REQUIRED WORK = The lines to reproduce run from the first one below to the line containing "Here is the", both included. Reproduce them exactly and nothing else.
Start of DATA SUPPLIED
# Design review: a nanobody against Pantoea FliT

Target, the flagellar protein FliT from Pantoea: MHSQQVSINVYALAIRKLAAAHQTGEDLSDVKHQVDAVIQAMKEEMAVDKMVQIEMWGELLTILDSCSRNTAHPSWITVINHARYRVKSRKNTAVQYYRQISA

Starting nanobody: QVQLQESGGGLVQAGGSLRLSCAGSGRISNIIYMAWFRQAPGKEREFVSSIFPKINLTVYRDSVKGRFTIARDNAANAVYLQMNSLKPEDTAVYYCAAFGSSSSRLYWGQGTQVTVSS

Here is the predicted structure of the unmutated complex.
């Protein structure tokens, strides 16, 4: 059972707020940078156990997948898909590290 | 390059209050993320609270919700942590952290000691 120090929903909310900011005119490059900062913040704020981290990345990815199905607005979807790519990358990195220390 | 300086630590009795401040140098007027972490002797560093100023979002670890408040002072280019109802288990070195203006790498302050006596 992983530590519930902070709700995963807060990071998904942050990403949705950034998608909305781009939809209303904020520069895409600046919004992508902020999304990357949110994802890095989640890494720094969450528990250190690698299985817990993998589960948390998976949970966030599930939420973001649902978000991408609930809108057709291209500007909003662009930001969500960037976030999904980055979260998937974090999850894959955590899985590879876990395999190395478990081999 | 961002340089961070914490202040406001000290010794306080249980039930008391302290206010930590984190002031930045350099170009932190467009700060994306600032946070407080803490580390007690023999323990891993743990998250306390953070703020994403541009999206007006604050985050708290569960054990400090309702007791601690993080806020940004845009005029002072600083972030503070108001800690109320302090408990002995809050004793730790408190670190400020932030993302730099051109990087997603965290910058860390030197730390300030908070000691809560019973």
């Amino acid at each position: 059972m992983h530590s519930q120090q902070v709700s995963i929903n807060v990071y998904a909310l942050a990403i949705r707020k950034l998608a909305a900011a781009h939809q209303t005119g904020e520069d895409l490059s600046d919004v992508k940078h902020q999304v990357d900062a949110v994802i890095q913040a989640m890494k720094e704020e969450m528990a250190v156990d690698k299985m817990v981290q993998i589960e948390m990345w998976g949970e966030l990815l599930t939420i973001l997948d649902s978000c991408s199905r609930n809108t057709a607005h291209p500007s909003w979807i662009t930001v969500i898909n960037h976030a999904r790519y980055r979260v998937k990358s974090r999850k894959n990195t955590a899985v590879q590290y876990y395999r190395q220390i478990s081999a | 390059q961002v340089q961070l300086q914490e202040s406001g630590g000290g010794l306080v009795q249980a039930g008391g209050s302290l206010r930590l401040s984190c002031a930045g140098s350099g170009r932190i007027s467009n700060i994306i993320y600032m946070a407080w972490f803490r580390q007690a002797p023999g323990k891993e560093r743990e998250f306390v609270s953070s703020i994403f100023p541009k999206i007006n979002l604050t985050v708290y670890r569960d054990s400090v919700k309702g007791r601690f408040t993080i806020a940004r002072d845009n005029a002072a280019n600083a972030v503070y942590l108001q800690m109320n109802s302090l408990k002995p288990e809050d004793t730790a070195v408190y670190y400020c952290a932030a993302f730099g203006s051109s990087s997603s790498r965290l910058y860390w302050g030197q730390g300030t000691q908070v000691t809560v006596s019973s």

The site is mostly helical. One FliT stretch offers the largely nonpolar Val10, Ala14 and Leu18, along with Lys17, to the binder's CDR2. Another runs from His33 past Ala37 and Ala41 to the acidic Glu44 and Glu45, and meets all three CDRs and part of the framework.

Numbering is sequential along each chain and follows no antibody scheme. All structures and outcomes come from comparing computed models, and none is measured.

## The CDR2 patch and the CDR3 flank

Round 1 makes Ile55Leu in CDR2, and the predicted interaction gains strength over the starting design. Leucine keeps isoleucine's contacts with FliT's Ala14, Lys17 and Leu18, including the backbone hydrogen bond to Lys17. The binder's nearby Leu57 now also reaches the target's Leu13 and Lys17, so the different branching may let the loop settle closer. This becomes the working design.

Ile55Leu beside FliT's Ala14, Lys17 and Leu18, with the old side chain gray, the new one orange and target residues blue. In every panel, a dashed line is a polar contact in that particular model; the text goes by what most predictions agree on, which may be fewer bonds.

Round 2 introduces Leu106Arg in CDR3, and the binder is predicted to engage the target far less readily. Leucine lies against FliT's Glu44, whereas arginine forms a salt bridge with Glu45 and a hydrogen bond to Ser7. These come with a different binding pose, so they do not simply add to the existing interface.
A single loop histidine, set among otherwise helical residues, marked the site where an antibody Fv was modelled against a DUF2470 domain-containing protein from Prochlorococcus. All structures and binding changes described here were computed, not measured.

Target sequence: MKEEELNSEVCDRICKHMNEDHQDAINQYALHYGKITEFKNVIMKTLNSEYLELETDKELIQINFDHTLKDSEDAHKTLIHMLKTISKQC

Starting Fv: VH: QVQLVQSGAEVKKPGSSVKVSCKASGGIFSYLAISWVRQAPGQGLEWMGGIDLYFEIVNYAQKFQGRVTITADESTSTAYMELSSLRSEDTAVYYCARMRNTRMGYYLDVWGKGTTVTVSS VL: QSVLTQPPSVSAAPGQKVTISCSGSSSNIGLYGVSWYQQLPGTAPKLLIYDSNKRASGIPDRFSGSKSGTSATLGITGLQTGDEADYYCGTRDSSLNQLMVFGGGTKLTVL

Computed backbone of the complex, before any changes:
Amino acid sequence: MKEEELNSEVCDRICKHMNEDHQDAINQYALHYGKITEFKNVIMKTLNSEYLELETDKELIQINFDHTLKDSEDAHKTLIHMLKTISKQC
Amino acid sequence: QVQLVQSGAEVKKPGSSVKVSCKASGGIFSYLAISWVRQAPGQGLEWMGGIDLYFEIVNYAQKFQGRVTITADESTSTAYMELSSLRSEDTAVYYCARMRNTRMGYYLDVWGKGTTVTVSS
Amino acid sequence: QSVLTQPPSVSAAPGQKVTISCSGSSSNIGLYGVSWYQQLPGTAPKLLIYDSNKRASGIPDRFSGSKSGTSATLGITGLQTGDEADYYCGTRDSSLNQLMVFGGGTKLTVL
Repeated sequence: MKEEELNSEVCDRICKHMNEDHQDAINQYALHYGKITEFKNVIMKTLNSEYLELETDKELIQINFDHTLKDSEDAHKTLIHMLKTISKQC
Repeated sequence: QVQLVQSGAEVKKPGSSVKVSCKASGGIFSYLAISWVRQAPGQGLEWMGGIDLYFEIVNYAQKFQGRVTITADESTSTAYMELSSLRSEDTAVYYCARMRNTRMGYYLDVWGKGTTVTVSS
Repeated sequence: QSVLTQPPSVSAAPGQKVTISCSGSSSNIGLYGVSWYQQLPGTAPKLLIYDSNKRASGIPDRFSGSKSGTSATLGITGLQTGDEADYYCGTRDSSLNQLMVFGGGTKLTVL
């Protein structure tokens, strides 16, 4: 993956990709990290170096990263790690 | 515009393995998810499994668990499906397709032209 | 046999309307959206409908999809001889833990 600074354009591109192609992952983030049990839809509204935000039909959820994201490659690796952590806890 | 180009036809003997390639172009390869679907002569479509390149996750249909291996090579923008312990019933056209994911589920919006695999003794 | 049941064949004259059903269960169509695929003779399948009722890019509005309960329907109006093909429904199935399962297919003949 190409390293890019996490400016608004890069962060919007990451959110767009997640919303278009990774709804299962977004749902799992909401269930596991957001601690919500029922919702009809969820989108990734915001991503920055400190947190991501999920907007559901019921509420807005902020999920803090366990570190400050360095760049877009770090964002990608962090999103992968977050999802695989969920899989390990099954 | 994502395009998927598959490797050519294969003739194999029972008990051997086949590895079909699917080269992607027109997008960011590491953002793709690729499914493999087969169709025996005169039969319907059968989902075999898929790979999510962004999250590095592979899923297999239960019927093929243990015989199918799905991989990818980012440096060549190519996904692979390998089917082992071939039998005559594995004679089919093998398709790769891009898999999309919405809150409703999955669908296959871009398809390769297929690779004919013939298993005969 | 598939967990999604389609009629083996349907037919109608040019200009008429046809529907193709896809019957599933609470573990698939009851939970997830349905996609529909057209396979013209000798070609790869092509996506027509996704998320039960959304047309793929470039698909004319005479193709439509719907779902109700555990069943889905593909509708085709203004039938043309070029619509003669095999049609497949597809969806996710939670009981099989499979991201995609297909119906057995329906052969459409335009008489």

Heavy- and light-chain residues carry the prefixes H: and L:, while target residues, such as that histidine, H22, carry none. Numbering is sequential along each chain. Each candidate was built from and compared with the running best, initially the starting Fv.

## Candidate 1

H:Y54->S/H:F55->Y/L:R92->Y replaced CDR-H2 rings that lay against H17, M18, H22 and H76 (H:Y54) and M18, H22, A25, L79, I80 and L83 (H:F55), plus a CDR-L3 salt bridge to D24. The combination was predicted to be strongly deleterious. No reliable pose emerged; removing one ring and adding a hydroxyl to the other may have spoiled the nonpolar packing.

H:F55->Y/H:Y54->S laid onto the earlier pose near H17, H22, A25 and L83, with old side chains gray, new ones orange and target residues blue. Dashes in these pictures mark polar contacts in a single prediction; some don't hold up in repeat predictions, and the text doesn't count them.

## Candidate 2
End of DATA SUPPLIED
ANSWER SECTION =
# Design review: a nanobody against Pantoea FliT

Target, the flagellar protein FliT from Pantoea: MHSQQVSINVYALAIRKLAAAHQTGEDLSDVKHQVDAVIQAMKEEMAVDKMVQIEMWGELLTILDSCSRNTAHPSWITVINHARYRVKSRKNTAVQYYRQISA

Starting nanobody: QVQLQESGGGLVQAGGSLRLSCAGSGRISNIIYMAWFRQAPGKEREFVSSIFPKINLTVYRDSVKGRFTIARDNAANAVYLQMNSLKPEDTAVYYCAAFGSSSSRLYWGQGTQVTVSS

Here is the predicted structure of the unmutated complex.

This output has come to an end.